Down to the final line, write out the material beneath exactly, without pictures.
▽
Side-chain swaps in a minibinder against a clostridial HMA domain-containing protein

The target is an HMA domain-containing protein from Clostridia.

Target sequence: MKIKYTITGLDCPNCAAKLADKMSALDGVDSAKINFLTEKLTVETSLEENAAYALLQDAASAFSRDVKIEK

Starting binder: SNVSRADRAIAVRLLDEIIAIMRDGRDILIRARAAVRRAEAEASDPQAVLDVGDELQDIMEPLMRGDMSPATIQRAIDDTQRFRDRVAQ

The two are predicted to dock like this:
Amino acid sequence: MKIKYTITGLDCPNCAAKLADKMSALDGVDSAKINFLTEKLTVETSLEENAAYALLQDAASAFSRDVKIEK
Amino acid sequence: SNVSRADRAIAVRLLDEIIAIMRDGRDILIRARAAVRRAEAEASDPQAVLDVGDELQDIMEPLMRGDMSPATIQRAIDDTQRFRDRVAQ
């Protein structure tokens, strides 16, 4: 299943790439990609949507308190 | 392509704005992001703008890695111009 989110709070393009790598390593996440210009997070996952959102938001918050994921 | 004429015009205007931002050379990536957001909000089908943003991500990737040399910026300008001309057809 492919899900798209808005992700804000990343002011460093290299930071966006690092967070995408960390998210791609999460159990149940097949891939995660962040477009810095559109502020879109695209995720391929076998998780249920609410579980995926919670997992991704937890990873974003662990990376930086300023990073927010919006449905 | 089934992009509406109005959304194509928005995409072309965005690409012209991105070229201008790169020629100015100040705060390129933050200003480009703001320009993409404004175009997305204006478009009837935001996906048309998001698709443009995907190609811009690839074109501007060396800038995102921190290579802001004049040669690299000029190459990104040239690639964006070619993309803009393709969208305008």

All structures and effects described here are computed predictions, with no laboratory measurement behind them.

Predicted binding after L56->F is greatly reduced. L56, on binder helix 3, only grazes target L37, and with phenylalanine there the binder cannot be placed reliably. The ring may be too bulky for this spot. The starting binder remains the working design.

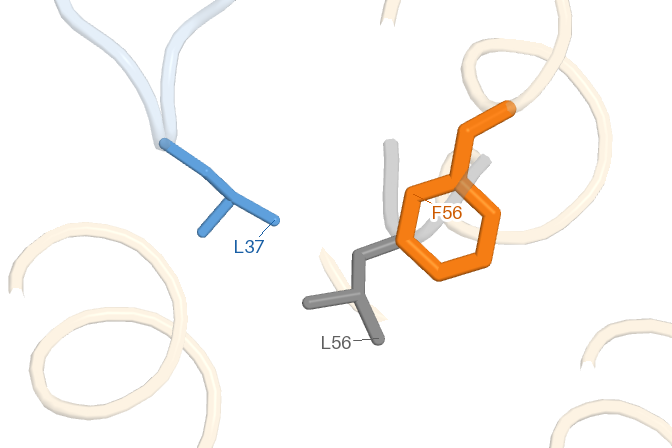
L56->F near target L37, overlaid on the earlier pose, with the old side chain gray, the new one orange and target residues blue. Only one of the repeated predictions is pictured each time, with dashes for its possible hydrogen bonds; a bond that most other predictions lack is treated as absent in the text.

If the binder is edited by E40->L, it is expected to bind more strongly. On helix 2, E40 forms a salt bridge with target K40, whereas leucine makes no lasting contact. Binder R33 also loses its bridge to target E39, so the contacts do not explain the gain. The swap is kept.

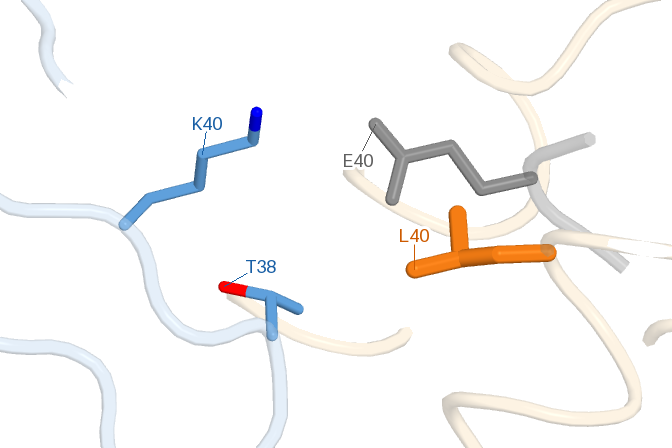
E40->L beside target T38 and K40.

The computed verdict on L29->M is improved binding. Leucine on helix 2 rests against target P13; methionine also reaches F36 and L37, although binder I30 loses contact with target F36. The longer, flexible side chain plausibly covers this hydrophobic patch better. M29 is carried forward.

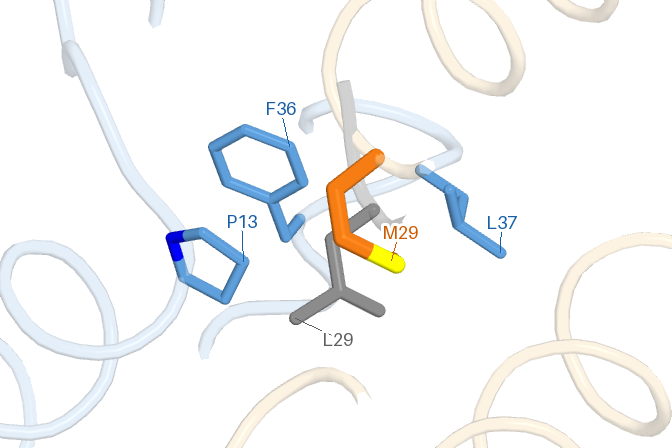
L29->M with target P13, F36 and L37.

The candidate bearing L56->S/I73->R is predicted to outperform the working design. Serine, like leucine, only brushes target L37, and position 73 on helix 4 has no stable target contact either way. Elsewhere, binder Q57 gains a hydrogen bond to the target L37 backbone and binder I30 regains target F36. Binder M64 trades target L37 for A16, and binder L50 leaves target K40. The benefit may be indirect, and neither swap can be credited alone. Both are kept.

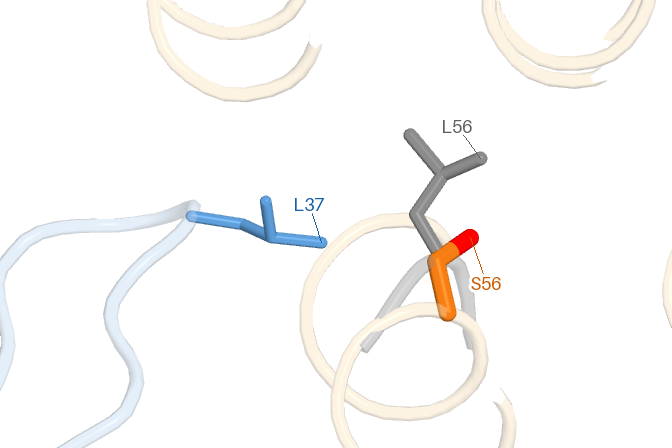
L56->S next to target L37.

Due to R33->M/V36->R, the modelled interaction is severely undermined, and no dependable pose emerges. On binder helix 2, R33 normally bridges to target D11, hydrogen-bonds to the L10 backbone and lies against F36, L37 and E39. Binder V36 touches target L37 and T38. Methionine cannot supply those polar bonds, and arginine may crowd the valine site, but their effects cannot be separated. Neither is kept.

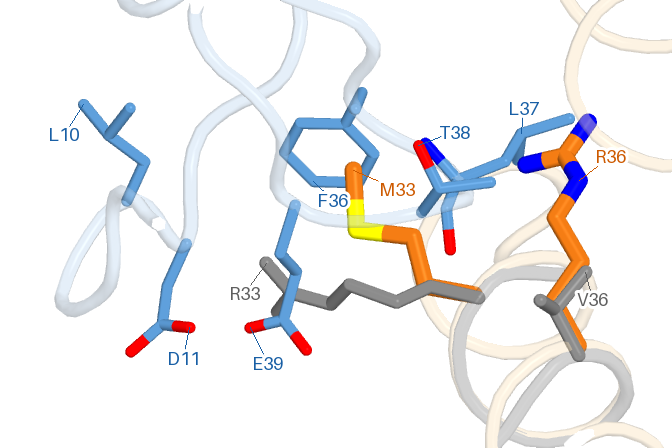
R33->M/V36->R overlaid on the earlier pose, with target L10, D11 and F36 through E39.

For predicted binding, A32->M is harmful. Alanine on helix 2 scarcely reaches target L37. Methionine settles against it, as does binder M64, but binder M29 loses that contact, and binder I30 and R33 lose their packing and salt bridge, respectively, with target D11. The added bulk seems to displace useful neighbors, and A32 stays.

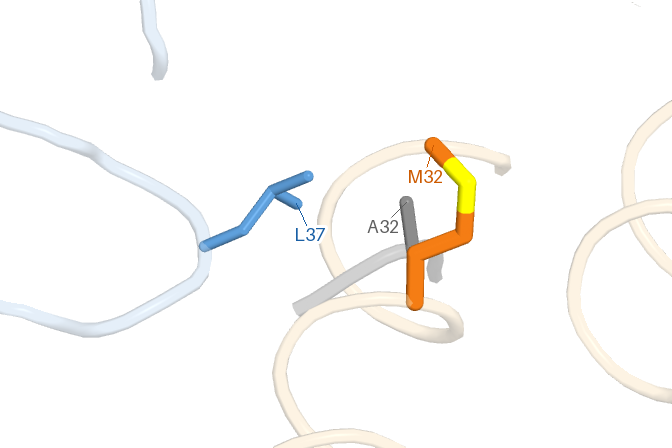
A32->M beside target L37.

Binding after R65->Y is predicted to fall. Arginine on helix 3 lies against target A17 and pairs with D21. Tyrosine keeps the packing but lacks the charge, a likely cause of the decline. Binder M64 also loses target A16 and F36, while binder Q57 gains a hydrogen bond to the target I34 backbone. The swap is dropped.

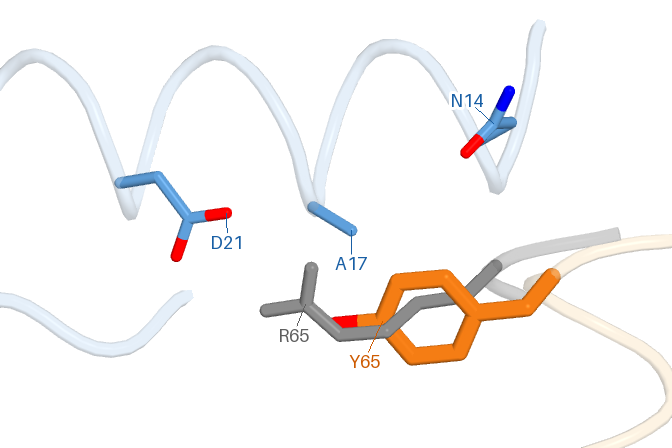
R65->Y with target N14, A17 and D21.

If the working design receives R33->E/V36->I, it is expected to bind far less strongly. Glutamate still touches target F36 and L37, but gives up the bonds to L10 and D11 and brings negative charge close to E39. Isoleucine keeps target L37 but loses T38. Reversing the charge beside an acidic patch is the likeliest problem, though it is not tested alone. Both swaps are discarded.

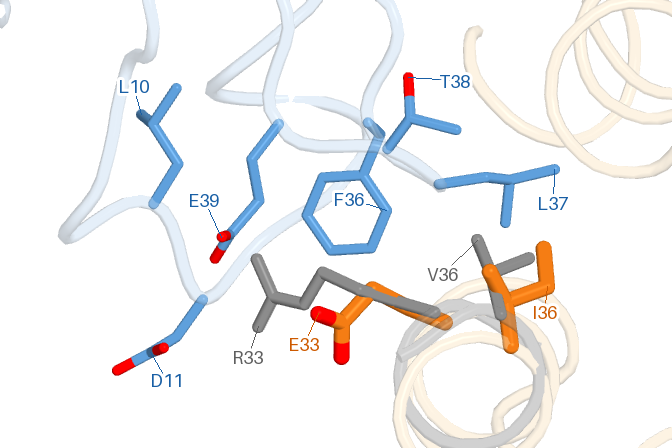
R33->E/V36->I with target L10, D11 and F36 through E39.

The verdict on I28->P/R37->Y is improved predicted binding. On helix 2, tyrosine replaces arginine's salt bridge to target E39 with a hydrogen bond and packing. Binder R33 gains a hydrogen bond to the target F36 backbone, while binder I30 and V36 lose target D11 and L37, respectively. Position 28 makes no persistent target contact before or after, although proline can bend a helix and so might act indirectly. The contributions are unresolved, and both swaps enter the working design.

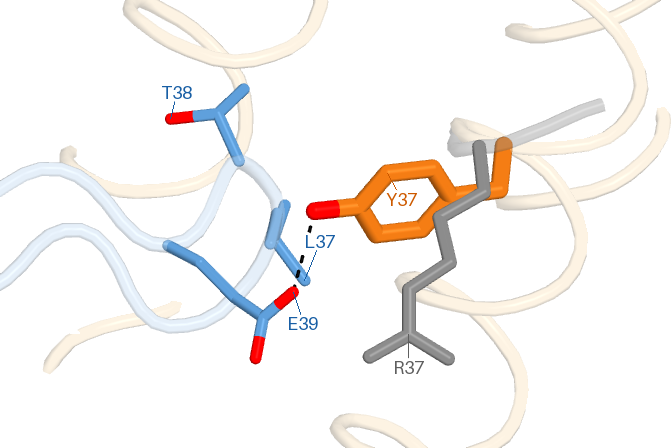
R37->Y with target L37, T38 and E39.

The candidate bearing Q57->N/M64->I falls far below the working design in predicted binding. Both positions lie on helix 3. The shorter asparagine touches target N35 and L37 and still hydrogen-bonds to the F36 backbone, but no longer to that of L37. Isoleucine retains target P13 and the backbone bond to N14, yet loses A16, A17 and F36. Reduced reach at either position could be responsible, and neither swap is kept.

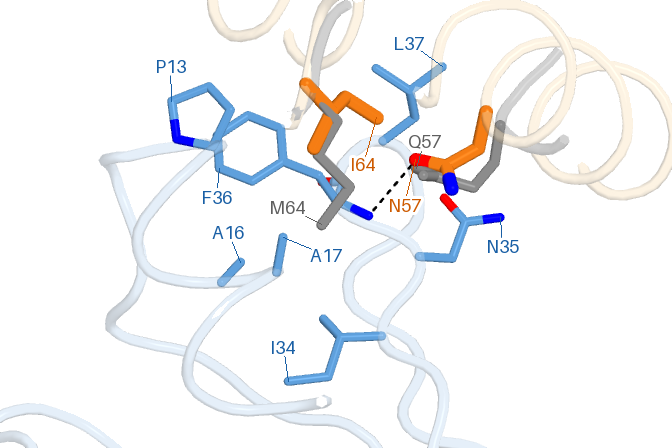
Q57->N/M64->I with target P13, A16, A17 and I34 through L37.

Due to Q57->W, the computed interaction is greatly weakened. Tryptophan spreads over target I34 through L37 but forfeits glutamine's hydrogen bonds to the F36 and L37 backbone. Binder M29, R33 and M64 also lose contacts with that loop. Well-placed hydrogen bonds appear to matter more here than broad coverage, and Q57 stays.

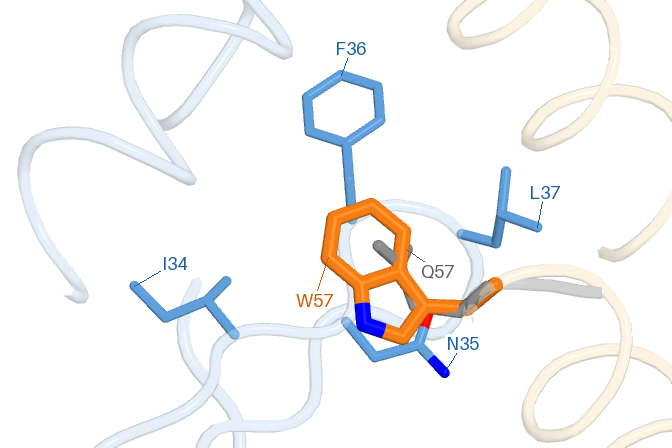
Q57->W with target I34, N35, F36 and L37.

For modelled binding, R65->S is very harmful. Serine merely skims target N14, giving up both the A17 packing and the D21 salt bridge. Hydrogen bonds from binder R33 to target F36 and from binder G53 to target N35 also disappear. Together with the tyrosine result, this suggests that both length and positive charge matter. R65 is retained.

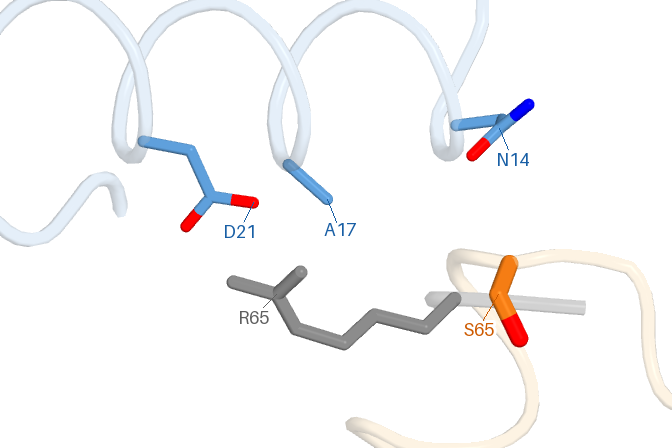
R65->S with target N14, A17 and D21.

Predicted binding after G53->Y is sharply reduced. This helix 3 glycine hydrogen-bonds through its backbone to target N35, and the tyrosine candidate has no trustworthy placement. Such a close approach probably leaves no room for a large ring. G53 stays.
△
• _Your response_:
Side-chain swaps in a minibinder against a clostridial HMA domain-containing protein

The target is an HMA domain-containing protein from Clostridia.

Target sequence: MKIKYTITGLDCPNCAAKLADKMSALDGVDSAKINFLTEKLTVETSLEENAAYALLQDAASAFSRDVKIEK

Starting binder: SNVSRADRAIAVRLLDEIIAIMRDGRDILIRARAAVRRAEAEASDPQAVLDVGDELQDIMEPLMRGDMSPATIQRAIDDTQRFRDRVAQ

The two are predicted to dock like this:
Amino acid sequence: MKIKYTITGLDCPNCAAKLADKMSALDGVDSAKINFLTEKLTVETSLEENAAYALLQDAASAFSRDVKIEK
Amino acid sequence: SNVSRADRAIAVRLLDEIIAIMRDGRDILIRARAAVRRAEAEASDPQAVLDVGDELQDIMEPLMRGDMSPATIQRAIDDTQRFRDRVAQ
């Protein structure tokens, strides 16, 4: 299943790439990609949507308190 | 392509704005992001703008890695111009 989110709070393009790598390593996440210009997070996952959102938001918050994921 | 004429015009205007931002050379990536957001909000089908943003991500990737040399910026300008001309057809 492919899900798209808005992700804000990343002011460093290299930071966006690092967070995408960390998210791609999460159990149940097949891939995660962040477009810095559109502020879109695209995720391929076998998780249920609410579980995926919670997992991704937890990873974003662990990376930086300023990073927010919006449905 | 089934992009509406109005959304194509928005995409072309965005690409012209991105070229201008790169020629100015100040705060390129933050200003480009703001320009993409404004175009997305204006478009009837935001996906048309998001698709443009995907190609811009690839074109501007060396800038995102921190290579802001004049040669690299000029190459990104040239690639964006070619993309803009393709969208305008």

All structures and effects described here are computed predictions, with no laboratory measurement behind them.

Predicted binding after L56->F is greatly reduced. L56, on binder helix 3, only grazes target L37, and with phenylalanine there the binder cannot be placed reliably. The ring may be too bulky for this spot. The starting binder remains the working design.

L56->F near target L37, overlaid on the earlier pose, with the old side chain gray, the new one orange and target residues blue. Only one of the repeated predictions is pictured each time, with dashes for its possible hydrogen bonds; a bond that most other predictions lack is treated as absent in the text.

If the binder is edited by E40->L, it is expected to bind more strongly. On helix 2, E40 forms a salt bridge with target K40, whereas leucine makes no lasting contact. Binder R33 also loses its bridge to target E39, so the contacts do not explain the gain. The swap is kept.

E40->L beside target T38 and K40.

The computed verdict on L29->M is improved binding. Leucine on helix 2 rests against target P13; methionine also reaches F36 and L37, although binder I30 loses contact with target F36. The longer, flexible side chain plausibly covers this hydrophobic patch better. M29 is carried forward.

L29->M with target P13, F36 and L37.

The candidate bearing L56->S/I73->R is predicted to outperform the working design. Serine, like leucine, only brushes target L37, and position 73 on helix 4 has no stable target contact either way. Elsewhere, binder Q57 gains a hydrogen bond to the target L37 backbone and binder I30 regains target F36. Binder M64 trades target L37 for A16, and binder L50 leaves target K40. The benefit may be indirect, and neither swap can be credited alone. Both are kept.

L56->S next to target L37.

Due to R33->M/V36->R, the modelled interaction is severely undermined, and no dependable pose emerges. On binder helix 2, R33 normally bridges to target D11, hydrogen-bonds to the L10 backbone and lies against F36, L37 and E39. Binder V36 touches target L37 and T38. Methionine cannot supply those polar bonds, and arginine may crowd the valine site, but their effects cannot be separated. Neither is kept.

R33->M/V36->R overlaid on the earlier pose, with target L10, D11 and F36 through E39.

For predicted binding, A32->M is harmful. Alanine on helix 2 scarcely reaches target L37. Methionine settles against it, as does binder M64, but binder M29 loses that contact, and binder I30 and R33 lose their packing and salt bridge, respectively, with target D11. The added bulk seems to displace useful neighbors, and A32 stays.

A32->M beside target L37.

Binding after R65->Y is predicted to fall. Arginine on helix 3 lies against target A17 and pairs with D21. Tyrosine keeps the packing but lacks the charge, a likely cause of the decline. Binder M64 also loses target A16 and F36, while binder Q57 gains a hydrogen bond to the target I34 backbone. The swap is dropped.

R65->Y with target N14, A17 and D21.

If the working design receives R33->E/V36->I, it is expected to bind far less strongly. Glutamate still touches target F36 and L37, but gives up the bonds to L10 and D11 and brings negative charge close to E39. Isoleucine keeps target L37 but loses T38. Reversing the charge beside an acidic patch is the likeliest problem, though it is not tested alone. Both swaps are discarded.

R33->E/V36->I with target L10, D11 and F36 through E39.

The verdict on I28->P/R37->Y is improved predicted binding. On helix 2, tyrosine replaces arginine's salt bridge to target E39 with a hydrogen bond and packing. Binder R33 gains a hydrogen bond to the target F36 backbone, while binder I30 and V36 lose target D11 and L37, respectively. Position 28 makes no persistent target contact before or after, although proline can bend a helix and so might act indirectly. The contributions are unresolved, and both swaps enter the working design.

R37->Y with target L37, T38 and E39.

The candidate bearing Q57->N/M64->I falls far below the working design in predicted binding. Both positions lie on helix 3. The shorter asparagine touches target N35 and L37 and still hydrogen-bonds to the F36 backbone, but no longer to that of L37. Isoleucine retains target P13 and the backbone bond to N14, yet loses A16, A17 and F36. Reduced reach at either position could be responsible, and neither swap is kept.

Q57->N/M64->I with target P13, A16, A17 and I34 through L37.

Due to Q57->W, the computed interaction is greatly weakened. Tryptophan spreads over target I34 through L37 but forfeits glutamine's hydrogen bonds to the F36 and L37 backbone. Binder M29, R33 and M64 also lose contacts with that loop. Well-placed hydrogen bonds appear to matter more here than broad coverage, and Q57 stays.

Q57->W with target I34, N35, F36 and L37.

For modelled binding, R65->S is very harmful. Serine merely skims target N14, giving up both the A17 packing and the D21 salt bridge. Hydrogen bonds from binder R33 to target F36 and from binder G53 to target N35 also disappear. Together with the tyrosine result, this suggests that both length and positive charge matter. R65 is retained.

R65->S with target N14, A17 and D21.

Predicted binding after G53->Y is sharply reduced. This helix 3 glycine hydrogen-bonds through its backbone to target N35, and the tyrosine candidate has no trustworthy placement. Such a close approach probably leaves no room for a large ring. G53 stays.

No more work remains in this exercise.